Em outras palavras (as da moda) é candidato a modelo de “sustentabilidade”. Na época em que foi construído, o termo nem existia, pelo menos em sua acepção ambiental. Se siginificasse alguma coisa, certamente seria na época alguma coisa a respeito da solidez estrutural de suas traves de aço ou outras virtudes estritamente imobiliárias. Agora, não.
Oitentão sustentável
O Empire State é concorre neste momento ao uso oficial do neologismo com um projeto de renovação orçado em 500 milhões de dólares. Da conta, 20 milhões de dólares são especificamente para evitar desperdícios, o que exige, entre outros retoques, a instalação de vidros triplos e forros isolantes em suas 6.500 janelas, de interruptores automáticos em todos os cômodos e de climatização informatizada. A partir do ano que vem, cada ocupante do prédio saberá, instantaneamente, via internet, quanto seus hábitos estarão qualquer momento queimando em eletricidade ou gerando em CO2.

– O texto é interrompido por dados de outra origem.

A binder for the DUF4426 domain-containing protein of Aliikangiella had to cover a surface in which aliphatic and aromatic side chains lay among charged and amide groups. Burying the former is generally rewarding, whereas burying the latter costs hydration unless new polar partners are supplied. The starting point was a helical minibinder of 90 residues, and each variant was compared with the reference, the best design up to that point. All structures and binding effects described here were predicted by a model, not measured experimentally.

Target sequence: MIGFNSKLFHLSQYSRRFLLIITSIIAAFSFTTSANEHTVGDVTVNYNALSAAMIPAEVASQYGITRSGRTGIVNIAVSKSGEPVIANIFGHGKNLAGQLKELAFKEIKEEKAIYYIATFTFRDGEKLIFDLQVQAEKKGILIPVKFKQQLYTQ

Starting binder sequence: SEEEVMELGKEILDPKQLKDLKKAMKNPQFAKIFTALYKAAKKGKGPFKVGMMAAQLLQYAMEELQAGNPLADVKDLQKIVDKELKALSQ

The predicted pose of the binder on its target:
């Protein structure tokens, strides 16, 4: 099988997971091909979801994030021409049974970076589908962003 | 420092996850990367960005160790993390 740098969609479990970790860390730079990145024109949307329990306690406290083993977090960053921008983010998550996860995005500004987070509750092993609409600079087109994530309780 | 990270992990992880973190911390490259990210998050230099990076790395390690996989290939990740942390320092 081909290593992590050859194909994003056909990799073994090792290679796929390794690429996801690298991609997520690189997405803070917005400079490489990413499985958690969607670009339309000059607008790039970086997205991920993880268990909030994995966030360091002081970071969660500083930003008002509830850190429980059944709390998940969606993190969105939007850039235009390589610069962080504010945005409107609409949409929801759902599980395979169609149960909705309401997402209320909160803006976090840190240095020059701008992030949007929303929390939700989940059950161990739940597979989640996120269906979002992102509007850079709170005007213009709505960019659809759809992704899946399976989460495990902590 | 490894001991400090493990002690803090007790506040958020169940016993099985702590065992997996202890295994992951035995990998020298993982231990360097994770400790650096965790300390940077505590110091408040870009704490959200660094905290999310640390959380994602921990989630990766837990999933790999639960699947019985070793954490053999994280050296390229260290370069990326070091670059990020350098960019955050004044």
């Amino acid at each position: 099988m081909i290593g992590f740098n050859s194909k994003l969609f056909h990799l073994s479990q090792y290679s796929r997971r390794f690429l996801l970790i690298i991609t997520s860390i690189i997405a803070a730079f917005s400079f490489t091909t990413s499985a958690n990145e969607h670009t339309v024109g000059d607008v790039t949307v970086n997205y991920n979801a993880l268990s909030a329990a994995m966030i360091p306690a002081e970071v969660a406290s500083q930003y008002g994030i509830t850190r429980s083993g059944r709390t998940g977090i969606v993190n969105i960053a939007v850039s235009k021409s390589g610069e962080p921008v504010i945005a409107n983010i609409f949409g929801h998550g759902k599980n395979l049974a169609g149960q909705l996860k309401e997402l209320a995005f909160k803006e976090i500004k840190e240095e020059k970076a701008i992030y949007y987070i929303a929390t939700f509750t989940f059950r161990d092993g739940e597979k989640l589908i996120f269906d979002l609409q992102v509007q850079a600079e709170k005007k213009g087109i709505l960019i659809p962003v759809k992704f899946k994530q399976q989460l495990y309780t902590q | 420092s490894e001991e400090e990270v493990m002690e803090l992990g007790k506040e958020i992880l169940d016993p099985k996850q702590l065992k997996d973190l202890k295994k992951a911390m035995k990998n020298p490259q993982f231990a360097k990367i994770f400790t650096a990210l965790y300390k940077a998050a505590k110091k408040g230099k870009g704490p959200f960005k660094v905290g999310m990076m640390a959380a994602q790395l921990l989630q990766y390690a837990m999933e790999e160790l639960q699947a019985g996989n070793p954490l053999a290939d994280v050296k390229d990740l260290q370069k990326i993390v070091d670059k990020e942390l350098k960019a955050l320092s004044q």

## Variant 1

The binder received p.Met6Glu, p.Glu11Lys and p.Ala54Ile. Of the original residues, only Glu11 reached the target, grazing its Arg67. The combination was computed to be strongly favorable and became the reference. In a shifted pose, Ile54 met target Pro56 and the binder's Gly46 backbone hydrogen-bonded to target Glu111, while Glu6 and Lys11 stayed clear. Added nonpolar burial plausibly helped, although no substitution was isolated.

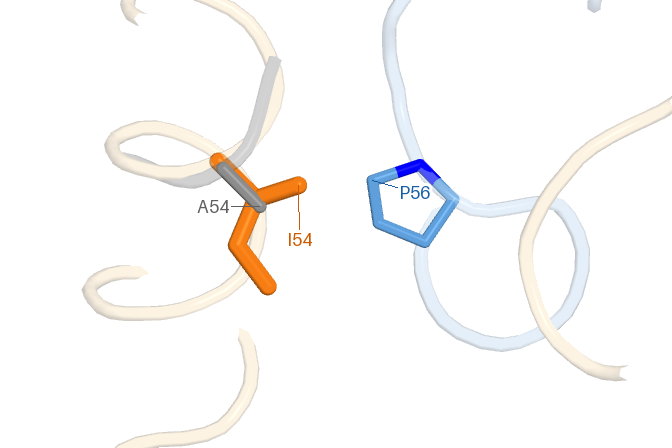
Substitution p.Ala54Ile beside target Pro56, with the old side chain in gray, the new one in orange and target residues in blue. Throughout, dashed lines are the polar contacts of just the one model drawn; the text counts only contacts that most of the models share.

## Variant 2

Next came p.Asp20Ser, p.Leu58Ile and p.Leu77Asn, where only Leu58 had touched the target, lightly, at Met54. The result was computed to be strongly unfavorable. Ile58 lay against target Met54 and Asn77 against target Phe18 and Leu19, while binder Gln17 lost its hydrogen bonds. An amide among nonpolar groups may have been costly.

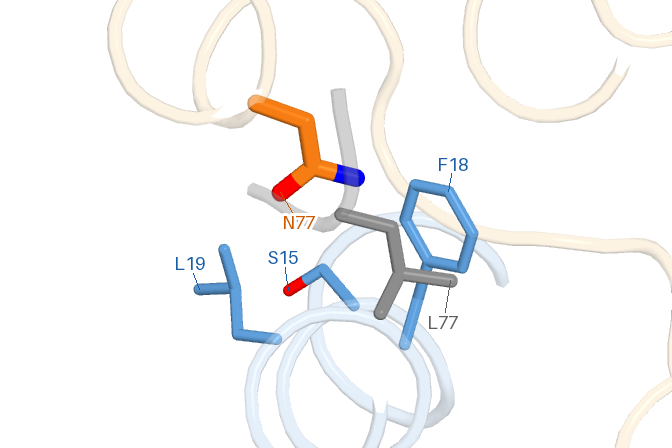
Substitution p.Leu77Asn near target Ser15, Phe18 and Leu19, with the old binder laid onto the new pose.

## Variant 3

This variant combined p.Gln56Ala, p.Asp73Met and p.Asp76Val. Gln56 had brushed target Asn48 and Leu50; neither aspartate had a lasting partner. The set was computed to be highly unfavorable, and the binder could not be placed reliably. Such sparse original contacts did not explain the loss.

Tudo isso promete cortar em quase 40% seus gastos de energia e reduzir sua conta de eletricidade em mais de 4 milhões de dólares por ano. Em troca, como essas providências, ele servirá de vitrine para “educar” governos, imobiliárias e construtores “ao redor do mundo” na arte de ganhar dinheiro com indultos no impacto ambiental.

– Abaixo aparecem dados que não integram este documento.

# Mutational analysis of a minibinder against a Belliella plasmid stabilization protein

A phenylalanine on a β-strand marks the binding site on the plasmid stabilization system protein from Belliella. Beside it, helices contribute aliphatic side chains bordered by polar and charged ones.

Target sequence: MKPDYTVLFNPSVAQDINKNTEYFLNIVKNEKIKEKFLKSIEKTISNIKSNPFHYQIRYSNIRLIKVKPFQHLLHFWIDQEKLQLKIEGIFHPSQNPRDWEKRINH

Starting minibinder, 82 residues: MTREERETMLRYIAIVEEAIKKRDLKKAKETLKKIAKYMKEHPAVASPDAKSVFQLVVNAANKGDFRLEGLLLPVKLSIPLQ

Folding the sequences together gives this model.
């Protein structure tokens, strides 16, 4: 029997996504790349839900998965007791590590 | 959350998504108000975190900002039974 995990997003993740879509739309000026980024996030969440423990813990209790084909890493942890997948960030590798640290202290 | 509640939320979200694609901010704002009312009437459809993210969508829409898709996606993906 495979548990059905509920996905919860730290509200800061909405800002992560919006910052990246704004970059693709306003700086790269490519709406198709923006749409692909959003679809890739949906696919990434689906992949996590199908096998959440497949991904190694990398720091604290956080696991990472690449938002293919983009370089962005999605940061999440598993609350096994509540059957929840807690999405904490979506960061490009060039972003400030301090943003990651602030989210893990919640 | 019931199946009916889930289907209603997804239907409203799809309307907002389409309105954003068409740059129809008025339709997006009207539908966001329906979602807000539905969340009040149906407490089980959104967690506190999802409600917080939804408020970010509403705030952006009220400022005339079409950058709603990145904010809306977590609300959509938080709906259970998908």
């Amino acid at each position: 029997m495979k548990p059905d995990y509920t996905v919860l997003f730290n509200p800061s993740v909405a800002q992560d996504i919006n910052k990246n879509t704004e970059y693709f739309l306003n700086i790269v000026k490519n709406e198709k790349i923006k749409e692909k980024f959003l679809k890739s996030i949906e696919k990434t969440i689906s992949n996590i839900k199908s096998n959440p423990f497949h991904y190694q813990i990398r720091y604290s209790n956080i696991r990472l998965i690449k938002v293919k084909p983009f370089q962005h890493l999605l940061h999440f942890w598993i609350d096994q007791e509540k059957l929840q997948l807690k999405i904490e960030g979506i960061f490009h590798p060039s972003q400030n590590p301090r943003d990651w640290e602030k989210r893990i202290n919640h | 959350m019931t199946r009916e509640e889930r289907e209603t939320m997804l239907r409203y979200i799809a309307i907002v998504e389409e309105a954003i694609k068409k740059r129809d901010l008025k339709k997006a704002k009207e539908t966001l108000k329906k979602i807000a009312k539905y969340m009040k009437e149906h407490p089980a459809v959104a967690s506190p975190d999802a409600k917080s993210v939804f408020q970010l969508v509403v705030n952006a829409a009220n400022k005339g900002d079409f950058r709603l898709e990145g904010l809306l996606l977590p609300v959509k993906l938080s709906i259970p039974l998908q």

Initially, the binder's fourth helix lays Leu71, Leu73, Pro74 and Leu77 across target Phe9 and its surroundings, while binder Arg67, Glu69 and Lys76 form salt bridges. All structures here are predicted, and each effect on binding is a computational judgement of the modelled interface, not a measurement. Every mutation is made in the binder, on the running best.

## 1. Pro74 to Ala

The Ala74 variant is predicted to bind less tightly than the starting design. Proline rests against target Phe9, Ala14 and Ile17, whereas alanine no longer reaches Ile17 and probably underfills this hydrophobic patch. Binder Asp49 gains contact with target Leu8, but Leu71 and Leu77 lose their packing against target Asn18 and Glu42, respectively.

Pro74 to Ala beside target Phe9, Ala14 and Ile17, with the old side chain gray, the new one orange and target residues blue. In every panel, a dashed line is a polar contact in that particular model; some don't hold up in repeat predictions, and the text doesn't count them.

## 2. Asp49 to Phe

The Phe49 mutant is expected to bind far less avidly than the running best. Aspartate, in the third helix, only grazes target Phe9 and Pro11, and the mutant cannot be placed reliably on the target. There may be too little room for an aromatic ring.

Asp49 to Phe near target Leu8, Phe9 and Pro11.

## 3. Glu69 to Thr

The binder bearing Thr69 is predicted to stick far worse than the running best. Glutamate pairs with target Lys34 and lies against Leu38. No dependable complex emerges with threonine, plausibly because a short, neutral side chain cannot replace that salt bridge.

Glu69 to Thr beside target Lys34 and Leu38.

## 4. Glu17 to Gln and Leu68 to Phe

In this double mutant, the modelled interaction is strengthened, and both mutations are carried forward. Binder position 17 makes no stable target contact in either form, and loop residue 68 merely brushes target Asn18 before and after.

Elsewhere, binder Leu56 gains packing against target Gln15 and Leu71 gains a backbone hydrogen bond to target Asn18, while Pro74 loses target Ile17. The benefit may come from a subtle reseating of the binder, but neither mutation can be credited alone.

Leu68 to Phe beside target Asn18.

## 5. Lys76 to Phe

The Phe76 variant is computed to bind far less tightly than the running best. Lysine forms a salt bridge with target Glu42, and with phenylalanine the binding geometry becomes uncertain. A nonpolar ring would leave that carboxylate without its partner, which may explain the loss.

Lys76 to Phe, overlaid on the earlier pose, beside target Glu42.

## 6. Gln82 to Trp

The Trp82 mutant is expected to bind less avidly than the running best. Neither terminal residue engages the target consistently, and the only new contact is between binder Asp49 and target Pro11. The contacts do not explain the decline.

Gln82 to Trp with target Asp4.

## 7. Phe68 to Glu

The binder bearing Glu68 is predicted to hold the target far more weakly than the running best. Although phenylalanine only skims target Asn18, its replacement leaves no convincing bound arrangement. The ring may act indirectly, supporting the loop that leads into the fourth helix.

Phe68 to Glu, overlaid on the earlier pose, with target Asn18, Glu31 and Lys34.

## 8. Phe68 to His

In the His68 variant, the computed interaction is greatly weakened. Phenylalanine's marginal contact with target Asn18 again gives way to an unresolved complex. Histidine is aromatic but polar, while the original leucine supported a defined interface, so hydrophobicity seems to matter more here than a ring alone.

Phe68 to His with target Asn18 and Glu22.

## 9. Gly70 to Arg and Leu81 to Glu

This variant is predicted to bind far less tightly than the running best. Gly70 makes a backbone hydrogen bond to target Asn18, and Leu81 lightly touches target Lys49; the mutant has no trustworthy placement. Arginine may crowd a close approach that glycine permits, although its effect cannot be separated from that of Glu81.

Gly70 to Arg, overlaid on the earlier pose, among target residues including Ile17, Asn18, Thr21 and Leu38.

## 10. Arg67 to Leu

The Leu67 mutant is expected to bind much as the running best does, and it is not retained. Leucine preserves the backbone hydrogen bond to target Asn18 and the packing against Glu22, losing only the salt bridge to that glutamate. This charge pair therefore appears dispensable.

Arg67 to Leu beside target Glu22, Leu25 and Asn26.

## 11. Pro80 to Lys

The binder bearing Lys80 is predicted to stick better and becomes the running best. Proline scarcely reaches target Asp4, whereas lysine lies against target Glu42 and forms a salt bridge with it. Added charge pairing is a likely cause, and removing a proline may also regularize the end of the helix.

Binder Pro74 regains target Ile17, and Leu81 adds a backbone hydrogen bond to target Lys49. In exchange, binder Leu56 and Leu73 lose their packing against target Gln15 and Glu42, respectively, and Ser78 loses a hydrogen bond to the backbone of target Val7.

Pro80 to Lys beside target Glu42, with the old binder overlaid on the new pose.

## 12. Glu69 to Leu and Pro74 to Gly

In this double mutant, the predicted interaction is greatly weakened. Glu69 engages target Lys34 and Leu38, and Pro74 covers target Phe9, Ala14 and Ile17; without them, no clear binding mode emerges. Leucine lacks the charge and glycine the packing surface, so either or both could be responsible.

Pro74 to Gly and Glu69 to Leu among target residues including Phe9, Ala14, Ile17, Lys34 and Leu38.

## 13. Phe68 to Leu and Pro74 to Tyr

Não é de hoje que o Empire State serve de palanque para campanhas de mudança na sociedade americana. No alto do prédio brilhou, em 1932, o farol que anunciou a Nova Jersey a vitória do democrata Franklin Roosevelt nas eleições presidenciais. Em 1956, instalaram-se lá em cima os holofotes que sinalizavam, aos recém-chegados a Nova York, a recepção na “terra da liberdade”. Sem falar que suas luzes, na morte de Frank Sinatra, ficaram azuis como os olhos do cantor. E verdes quando voltaram aos Estados Unidos as tropas que acabavam de render o Iraque com a Tempestade no Deserto capitaneada pelo governo do George Bush pai.
Entrando na briga contra o aquecimento global, o Empire State se torna um instrumento de propaganda ainda mais eloqüente. Se ele, como seu tamanho e sua idade, pode servir de exemplo, qualquer prédio também pode. “Acho que estamos provando que é possível diminuir significativamente as emissões de gases do efeito estufa de um jeito que é muito, muito rentável”, diz Clay Nesler, da Global Energy and Sustainability, uma das firmas que assinam a reforma.